Both liquidators and ASIC can recover property disposed of by a voidable CDD.  By allowing liquidators to seek orders from ASIC rather than the court regarding voidable CDDs including orders as to the amount that can be recovered, the legislators hoped to create a more cost and time efficient method for liquidators to claw back voidable transactions.  However, ASIC’s power to make orders regarding CDDs could be unconstitutional on the basis that the provisions vest the judicial power of the Commonwealth in a body that is not a court.

Importantly, liability for CDDs is not limited to directors. All officers who engage in CDDs and any persons who facilitates CDDs including lawyers and other advisors may be liable. Liability may be civil or criminal depending on the individual’s state of mind.  A person who contravenes a civil penalty or offence provision will be liable to compensate the company’s creditors.

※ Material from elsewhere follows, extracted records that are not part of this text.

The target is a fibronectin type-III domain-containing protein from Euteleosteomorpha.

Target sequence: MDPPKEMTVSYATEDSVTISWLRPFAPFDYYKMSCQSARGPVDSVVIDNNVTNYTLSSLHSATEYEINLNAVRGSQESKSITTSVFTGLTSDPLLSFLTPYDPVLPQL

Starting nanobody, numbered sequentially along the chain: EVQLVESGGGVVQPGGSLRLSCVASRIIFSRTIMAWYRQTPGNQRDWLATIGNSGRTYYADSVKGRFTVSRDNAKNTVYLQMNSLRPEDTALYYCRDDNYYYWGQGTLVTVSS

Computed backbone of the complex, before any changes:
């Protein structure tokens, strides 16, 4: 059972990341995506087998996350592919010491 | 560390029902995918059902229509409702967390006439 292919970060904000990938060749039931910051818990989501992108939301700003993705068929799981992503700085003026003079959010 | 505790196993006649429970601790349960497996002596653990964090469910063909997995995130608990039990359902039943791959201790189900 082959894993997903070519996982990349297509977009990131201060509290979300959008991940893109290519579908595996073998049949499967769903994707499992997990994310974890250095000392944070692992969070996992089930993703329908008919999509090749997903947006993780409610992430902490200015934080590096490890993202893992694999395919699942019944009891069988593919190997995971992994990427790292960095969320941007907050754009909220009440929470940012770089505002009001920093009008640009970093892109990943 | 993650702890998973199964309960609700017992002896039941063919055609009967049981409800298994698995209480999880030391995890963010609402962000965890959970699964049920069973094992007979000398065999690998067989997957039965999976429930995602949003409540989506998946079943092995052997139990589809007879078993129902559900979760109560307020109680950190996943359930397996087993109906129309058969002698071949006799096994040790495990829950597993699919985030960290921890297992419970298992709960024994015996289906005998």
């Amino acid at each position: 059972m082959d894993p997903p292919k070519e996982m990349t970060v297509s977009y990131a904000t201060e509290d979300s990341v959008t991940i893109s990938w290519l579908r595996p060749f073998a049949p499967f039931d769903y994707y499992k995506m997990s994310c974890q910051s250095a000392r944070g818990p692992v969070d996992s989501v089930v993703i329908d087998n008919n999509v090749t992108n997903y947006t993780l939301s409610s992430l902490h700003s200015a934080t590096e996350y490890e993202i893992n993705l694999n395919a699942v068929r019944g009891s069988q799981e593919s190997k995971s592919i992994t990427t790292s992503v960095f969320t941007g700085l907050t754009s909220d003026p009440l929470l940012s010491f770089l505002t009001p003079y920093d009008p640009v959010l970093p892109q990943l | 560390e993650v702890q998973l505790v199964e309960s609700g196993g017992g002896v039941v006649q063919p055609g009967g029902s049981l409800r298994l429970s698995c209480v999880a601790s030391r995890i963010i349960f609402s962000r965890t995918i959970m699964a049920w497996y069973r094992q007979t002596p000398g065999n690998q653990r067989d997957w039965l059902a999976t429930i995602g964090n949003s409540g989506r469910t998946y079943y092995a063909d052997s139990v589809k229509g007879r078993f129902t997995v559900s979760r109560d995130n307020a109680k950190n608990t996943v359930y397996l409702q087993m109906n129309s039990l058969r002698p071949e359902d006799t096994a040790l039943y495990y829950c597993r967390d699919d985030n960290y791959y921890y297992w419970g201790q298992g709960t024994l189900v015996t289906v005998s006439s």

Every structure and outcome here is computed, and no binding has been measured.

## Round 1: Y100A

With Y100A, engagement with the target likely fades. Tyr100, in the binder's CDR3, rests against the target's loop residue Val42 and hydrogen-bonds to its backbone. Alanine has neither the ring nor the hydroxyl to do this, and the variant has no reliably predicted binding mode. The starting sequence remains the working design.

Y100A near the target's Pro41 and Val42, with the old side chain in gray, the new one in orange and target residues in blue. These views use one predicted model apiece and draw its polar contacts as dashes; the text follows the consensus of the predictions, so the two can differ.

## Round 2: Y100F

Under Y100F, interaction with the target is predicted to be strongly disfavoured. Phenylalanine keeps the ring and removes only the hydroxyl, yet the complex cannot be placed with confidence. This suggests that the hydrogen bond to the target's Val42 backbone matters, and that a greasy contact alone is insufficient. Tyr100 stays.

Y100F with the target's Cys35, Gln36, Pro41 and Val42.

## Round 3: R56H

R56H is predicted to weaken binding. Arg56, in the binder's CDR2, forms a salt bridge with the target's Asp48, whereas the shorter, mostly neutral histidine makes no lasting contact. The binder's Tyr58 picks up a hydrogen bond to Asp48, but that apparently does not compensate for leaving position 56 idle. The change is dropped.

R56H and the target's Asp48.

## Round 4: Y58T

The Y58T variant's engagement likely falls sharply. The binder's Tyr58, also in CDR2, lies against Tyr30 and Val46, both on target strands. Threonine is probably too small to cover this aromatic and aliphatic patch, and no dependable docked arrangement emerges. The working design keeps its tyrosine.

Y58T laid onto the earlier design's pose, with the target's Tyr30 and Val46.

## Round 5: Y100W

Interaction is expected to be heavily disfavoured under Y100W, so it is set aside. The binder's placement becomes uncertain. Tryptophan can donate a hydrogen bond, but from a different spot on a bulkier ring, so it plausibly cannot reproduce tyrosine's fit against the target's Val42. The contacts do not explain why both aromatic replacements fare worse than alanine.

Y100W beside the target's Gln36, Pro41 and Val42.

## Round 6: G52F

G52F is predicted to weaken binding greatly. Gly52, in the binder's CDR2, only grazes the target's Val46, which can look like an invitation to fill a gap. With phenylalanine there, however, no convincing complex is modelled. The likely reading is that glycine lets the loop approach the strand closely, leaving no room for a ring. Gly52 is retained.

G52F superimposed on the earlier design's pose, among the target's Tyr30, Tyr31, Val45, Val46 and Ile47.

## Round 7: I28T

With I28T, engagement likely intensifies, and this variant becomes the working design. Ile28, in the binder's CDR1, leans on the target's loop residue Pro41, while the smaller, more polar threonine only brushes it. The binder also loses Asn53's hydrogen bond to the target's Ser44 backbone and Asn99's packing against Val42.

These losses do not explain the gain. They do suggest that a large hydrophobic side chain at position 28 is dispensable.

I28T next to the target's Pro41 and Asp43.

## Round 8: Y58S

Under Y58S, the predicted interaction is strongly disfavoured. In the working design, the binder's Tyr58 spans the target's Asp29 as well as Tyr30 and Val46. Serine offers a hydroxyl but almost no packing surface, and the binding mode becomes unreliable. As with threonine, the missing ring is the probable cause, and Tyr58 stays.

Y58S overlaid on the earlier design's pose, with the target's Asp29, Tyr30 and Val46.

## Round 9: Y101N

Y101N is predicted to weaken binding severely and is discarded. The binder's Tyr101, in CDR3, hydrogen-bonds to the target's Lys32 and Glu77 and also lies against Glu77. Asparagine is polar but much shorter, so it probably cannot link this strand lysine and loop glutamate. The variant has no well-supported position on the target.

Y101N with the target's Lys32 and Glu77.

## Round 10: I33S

The existing defences to insolvent trading under s588H and the safe harbour exception under s588GA are available.


Schedule 2: Increasing accountability of directors

The second amendment prevents directors from improperly back-dating their resignations and from resigning where this would leave a company with no directors. This aims to ensure that directors are held accountable for any misconduct.


Schedule 3: Personal liability of directors for company’s GST liabilities

This schedule extends the current director penalty regime to GST liabilities, making company directors personally liable for their company’s GST liabilities in specific circumstances. This too aims to address illegal phoenixing, which can manifest in non-payment of GST liabilities.


Schedule 4: Retention of tax refunds by the ATO

Where a taxpayer has failed to lodge a return or provide other necessary information to the Commissioner of Taxation, the Commissioner is authorised to retain tax refunds. The purpose of this is to ensure taxpayers satisfy their outstanding obligations and in doing so, thwart illegal phoenixing activity.


Consequences of the amendments

The ultimate effect of the amendments on illegal phoenixing activity remains to be seen, but there are already some important consequences.

Whether the CDD amendments are necessary or merely add another layer to an already complex area of law is contentious. It may well have made more sense for the government to focus on amending and enforcing existing laws such as the prohibition on misuse of position to obtain a benefit in s182 of the Corporations Act and the provisions relating to voidable uncommercial transactions. While the evidential burden on liquidators is eased in some respects by the amendments, it may prove just as difficult to demonstrate that a disposition directly or indirectly caused a company to enter into administration or cease carrying on business.

Liability for CDDs arises where the disposition is for less than the best price reasonably obtainable and has the effect of preventing, hindering or delaying the property being available for creditors. Consequently, the disposal of assets which is not for the purpose of defeating, or intended to defeat, creditors will be captured by the amendments.

As a result the amendments may discourage attempts at good faith restructuring. This could be at odds with the purpose behind the safe harbour reforms introduced in 2017, which sought to discourage directors from prematurely entering into voluntary administration, and instead to instead encourage directors to take reasonable steps to aid in the company’s recovery. While the safe harbour provides an exception to liability for CDDs, the circumstances in which the safe harbour applies are limited.  Therefore, if directors of a company that is in financial difficulty intend to dispose of assets at a price which may be less than market value, they should obtain financial and legal advice about invoking the safe harbour exception to better protect themselves from any potential liability for CDDs.